Do your health a favour this week and have this incredibly nutrient-dense soup. Lentils are packed with healthy protein, and vegetables of all colours are added right in the end so they don’t boil and lose any nutritional value. It also includes a little healthy fat from the coconut. The best part? It might be the best tasting soup I have ever had. Make sure to adjust the seasoning (with soy sauce and lime) in the end so it is perfect right before serving. Sprinkle a little extra coconut on top, and perhaps even a few cashew nuts. It’s a winner.
- STEP 1
- 1.5 cups dried green lentils soaked if needed according to package instructions
- 2 litres of water (more if needed)
- 2 tbsp organic vegetable stock ('Asian' flavoured if available)
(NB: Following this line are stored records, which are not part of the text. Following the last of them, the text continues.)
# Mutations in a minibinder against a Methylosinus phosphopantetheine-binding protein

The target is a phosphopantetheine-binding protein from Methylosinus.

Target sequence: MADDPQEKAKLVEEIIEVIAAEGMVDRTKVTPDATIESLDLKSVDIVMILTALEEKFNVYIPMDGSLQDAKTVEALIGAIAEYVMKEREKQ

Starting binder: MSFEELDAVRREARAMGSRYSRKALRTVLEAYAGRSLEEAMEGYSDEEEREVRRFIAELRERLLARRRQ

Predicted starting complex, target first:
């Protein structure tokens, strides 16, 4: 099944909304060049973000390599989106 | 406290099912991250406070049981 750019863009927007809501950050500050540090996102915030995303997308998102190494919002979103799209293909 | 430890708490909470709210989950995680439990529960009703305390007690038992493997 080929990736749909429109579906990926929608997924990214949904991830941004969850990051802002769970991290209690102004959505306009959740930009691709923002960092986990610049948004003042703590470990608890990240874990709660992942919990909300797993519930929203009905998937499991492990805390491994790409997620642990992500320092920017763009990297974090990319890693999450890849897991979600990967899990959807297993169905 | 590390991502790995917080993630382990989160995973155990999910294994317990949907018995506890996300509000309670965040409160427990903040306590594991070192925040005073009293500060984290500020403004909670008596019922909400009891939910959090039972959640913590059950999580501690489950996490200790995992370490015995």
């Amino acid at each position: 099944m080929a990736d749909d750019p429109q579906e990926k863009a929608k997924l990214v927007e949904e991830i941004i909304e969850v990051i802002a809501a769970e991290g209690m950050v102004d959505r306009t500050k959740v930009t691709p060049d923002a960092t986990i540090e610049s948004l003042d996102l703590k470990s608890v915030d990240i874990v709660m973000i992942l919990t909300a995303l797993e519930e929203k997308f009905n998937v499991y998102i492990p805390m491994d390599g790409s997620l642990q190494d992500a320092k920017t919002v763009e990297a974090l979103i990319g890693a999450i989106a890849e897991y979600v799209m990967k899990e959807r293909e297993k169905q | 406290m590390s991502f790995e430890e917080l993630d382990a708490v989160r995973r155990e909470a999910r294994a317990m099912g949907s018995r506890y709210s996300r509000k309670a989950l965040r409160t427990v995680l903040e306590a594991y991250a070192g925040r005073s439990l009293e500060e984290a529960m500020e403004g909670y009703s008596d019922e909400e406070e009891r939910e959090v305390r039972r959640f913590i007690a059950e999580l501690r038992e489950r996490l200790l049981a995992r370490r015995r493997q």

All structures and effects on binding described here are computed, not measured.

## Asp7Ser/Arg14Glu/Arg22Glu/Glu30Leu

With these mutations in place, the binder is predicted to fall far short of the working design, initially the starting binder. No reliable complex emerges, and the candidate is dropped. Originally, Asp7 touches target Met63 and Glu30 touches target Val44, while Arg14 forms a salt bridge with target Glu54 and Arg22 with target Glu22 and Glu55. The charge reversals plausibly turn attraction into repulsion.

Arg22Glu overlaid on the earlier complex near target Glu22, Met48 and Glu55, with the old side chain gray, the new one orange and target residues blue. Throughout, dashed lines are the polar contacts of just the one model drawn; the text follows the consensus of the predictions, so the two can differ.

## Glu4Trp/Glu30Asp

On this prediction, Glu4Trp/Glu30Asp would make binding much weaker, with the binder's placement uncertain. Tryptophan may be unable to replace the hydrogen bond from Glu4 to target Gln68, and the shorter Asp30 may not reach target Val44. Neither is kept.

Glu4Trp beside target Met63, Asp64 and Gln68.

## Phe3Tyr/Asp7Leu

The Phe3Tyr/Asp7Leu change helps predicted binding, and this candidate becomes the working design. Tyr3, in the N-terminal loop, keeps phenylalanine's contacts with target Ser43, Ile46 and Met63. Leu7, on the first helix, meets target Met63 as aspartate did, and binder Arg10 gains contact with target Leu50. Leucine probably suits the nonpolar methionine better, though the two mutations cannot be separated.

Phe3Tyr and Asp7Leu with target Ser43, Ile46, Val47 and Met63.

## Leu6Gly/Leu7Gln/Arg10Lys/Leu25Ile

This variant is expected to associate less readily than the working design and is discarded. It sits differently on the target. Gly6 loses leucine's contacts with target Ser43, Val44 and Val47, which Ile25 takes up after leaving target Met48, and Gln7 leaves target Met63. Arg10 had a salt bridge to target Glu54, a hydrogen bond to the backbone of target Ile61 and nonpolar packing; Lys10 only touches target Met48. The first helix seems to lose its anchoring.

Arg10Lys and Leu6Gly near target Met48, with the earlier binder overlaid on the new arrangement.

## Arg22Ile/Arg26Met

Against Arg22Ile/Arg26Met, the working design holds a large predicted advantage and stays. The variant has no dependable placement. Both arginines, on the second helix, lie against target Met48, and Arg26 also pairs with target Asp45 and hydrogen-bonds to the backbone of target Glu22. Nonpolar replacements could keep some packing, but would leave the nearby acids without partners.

- 3 tbsp tamari (or other gluten free soy sauce)
- 2 stems lemongrass
- 3 cloves chopped garlic
- 2 thumb sizes ginger, shredded
- ½ thumb size red chill, thinly sliced
- STEP 2
- 3 carrots, finely chopped
- 1 small red onion, thinly sliced
- 2 cups cherry tomatoes, halved
- STEP 3
- 1 red pepper, finely chopped
- 1 yellow/orange pepper, finely chopped
- 4 handfuls of fresh spinach, finely chopped
- 1 large bunch of fresh coriander, finely chopped (stems included).
- ¾ cup shredded coconut
- 2 lime
- Soak the lentils according to package instructions, then boil with all ingredients in step one above. Approximately 30 minutes, but follow package instructions again, as the lentils should be soft. Boil under lid, on medium to low heat. If you run out of water, add a little more as you go (taste then as you might want to also add a little more vegetable stock).
- When you have approximately five minutes left of the cooking time, add all under step two.Let it boil with the lentils for a few minutes, until you move over to step 3.
- Before serving add everything in step 3, including squeezing over the lime juice. Take a moment to adjust the flavouring - add more lime juice and more soy sauce perhaps. You can even add a little more shredded ginger for extra sting. Serve with more coconut on the side, more tamari and more lime and perhaps even a few cashew nuts.